Welsh Refugee Council
- Founded: 11 February 1990
- Type: Refugee aid organisation
- Registration no.: 1102449
- Location: Cardiff, Wales, United Kingdom;
- Coordinates: 51°29′33″N 3°08′50″W﻿ / ﻿51.492441°N 3.147165°W
- Region served: Wales
- Product: Advice services, social policy, campaigning, research, lobbying
- Website: wrc.wales

= Welsh Refugee Council =

Refugee aid organisation

The Welsh Refugee Council is an independent charity to the Refugee Council and Scottish Refugee Council, and works to help asylum seekers and refugees in Wales, United Kingdom. It was founded in 1990 and established Wales' first asylum support services in Cardiff in 1992.

The Welsh Refugee Council received national attention in 2025, when Elon Musk shared a post on X (formerly Twitter) falsely attributing a video of schoolgirls to the charity and claiming the organisation was using children to convince refugees to come to Wales.

== History ==
The Welsh Refugee Council was founded on 11 February 1990, the day anti-apartheid activist Nelson Mandela was released from prison in South Africa. In 1992, the Home Office gave the council a £30,000 grant to set up the first asylum support services in Wales, based in Cardiff.

In January 2011, the UK Border Agency announced funding cuts for the Welsh Refugee Council, along with other refugee agencies across the country. It was estimated that the "One Stop Service", which provides advice to asylum seekers and refugees in Wales, would face cuts of 62%. In response to the planned cutbacks, the Welsh Refugee Council issued a joint statement with its counterparts in England and Scotland, which read in part: "Savage cuts to the refugee charity sector will force people who have already fled torture, conflict, and persecution in their own countries to suffer even further while seeking safety in the UK."

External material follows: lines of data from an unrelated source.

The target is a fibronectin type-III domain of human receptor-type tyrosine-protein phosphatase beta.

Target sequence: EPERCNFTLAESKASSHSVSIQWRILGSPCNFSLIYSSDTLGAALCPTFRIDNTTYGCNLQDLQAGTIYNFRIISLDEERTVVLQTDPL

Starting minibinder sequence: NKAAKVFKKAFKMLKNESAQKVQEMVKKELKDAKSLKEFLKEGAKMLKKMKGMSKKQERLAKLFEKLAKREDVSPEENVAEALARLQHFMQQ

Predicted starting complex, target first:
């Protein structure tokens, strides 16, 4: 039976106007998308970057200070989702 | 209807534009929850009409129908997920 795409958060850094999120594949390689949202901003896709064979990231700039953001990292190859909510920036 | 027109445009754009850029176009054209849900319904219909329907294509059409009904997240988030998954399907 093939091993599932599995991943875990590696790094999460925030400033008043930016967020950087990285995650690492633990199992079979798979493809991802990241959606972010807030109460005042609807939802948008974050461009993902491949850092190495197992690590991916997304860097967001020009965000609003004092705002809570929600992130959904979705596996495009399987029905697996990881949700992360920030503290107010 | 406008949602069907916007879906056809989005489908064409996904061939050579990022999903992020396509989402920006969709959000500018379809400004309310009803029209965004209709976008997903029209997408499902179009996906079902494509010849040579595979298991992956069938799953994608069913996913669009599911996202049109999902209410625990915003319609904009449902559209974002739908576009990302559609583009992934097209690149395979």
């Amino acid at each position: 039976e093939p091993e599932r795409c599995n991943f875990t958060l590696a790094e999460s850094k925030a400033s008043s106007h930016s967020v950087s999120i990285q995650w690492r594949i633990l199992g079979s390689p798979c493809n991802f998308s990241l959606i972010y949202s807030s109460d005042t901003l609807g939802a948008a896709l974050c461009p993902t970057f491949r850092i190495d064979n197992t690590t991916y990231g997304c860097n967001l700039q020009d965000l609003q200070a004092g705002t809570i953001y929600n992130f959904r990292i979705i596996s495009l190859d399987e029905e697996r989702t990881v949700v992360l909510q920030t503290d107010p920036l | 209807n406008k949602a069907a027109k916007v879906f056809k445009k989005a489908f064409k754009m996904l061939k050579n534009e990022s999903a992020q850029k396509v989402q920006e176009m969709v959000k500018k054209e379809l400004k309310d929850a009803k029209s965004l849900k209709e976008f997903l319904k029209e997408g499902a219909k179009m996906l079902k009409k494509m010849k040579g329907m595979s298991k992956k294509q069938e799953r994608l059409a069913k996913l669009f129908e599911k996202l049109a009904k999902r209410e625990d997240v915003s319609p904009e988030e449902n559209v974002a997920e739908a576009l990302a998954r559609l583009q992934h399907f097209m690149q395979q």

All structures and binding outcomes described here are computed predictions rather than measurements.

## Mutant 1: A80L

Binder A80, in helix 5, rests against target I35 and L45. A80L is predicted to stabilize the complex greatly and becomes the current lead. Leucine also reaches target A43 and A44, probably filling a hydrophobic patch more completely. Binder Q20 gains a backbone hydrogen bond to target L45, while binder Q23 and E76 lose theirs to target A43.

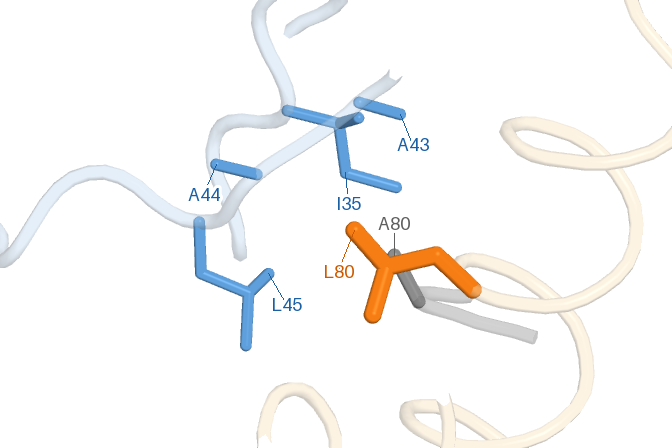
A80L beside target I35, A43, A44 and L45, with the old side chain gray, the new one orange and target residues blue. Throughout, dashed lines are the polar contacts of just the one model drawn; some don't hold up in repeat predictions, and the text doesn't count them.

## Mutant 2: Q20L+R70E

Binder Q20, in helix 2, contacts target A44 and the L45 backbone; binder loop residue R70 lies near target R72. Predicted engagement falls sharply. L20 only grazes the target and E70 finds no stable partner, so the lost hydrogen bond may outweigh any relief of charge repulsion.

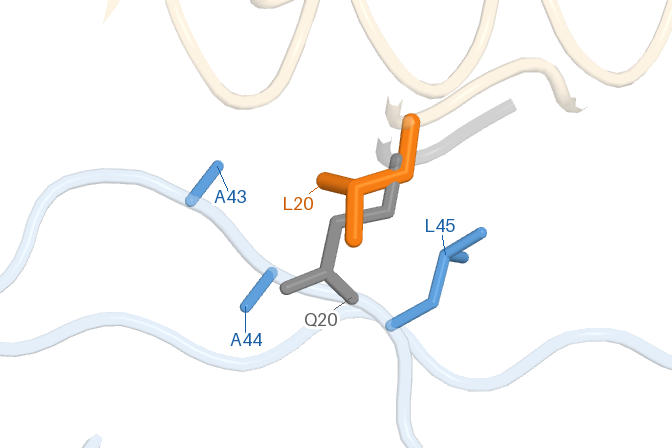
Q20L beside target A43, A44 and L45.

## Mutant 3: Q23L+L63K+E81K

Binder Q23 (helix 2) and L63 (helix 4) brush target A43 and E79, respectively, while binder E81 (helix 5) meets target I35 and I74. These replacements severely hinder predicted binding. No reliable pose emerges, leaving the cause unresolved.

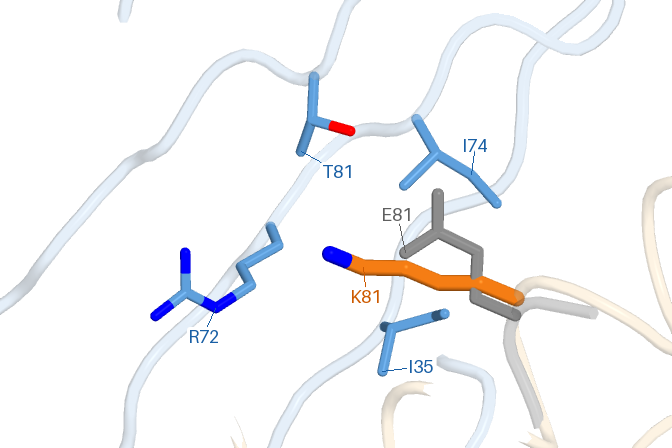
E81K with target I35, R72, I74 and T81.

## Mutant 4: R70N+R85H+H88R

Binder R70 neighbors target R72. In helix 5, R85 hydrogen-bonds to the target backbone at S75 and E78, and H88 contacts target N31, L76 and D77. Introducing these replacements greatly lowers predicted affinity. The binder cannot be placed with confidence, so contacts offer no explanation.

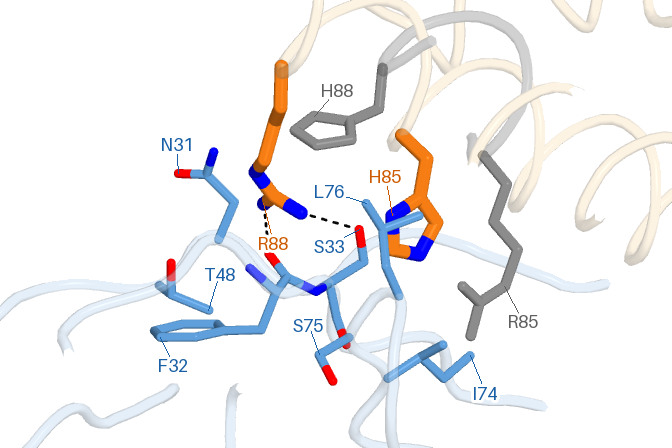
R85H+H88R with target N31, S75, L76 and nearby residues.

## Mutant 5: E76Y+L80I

In January 2025, charity workers were subjected to online harassment and death threats after Elon Musk shared a post that made false claims about the Welsh Refugee Council on X (formerly Twitter). The post featured a video of schoolgirls "explaining why Wales was a welcoming country for refugees". However, the caption falsely claimed that it was an effort by the Welsh Refugee Council to "[use] 12-year-old girls ... to entice migrant men to come to Wales". Conservative member of the Senedd Andrew RT Davies subsequently denounced the Welsh Refugee Council and accused his Labour colleagues in the Welsh government of using children in their "propaganda". The Welsh Refugee Council referred Davies' comments to the Senedd's Standards Commissioner and the South Wales Police began an investigation into an allegation of malicious communications.